Work request => Please show all lines of the records that include "predictions".

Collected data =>
= Beginning of Section =
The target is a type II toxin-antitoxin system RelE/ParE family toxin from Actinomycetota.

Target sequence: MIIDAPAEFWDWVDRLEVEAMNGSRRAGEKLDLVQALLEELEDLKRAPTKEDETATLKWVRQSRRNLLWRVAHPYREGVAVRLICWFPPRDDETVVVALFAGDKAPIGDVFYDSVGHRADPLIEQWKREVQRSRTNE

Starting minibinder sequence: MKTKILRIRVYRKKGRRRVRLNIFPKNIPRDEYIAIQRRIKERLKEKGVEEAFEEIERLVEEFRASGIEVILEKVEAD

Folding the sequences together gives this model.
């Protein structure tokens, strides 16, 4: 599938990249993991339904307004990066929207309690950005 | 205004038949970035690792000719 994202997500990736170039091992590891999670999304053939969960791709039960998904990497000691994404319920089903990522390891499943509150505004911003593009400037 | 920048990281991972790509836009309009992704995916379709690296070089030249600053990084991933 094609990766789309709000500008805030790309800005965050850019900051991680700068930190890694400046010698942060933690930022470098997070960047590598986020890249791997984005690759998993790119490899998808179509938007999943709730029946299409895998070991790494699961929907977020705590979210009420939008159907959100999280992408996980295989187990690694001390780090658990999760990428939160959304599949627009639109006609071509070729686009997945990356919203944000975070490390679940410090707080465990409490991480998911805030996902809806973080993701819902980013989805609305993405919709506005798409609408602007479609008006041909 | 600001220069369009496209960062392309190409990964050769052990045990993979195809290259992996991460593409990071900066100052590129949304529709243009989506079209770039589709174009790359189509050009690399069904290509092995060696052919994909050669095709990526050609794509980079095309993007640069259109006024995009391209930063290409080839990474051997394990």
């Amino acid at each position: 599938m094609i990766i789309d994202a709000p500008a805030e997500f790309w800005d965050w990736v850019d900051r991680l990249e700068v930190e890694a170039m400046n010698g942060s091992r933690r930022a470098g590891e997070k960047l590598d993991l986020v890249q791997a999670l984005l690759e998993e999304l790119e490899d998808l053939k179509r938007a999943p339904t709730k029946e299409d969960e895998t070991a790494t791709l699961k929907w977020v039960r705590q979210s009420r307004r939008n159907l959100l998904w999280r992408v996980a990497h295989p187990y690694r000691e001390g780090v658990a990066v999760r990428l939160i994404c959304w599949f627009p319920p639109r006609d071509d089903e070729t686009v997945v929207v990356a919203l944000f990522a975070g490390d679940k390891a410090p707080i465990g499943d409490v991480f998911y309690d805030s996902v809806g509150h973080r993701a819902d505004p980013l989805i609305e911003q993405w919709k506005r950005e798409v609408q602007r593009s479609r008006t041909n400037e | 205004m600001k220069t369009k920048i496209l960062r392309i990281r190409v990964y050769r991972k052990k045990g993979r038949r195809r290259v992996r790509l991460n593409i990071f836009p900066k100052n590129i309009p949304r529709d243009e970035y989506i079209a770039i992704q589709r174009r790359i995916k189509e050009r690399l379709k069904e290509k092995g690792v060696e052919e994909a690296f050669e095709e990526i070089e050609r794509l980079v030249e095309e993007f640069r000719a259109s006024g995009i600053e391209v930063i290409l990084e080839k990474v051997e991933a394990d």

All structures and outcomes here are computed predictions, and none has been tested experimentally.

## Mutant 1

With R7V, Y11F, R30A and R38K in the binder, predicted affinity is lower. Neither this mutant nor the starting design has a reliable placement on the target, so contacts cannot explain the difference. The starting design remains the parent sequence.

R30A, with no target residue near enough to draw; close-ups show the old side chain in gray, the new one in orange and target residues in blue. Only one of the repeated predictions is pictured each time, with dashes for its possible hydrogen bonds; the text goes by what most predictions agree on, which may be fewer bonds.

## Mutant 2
= End of Section =
Response area =>
All structures and outcomes here are computed predictions, and none has been tested experimentally.
R30A, with no target residue near enough to draw; close-ups show the old side chain in gray, the new one in orange and target residues in blue. Only one of the repeated predictions is pictured each time, with dashes for its possible hydrogen bonds; the text goes by what most predictions agree on, which may be fewer bonds.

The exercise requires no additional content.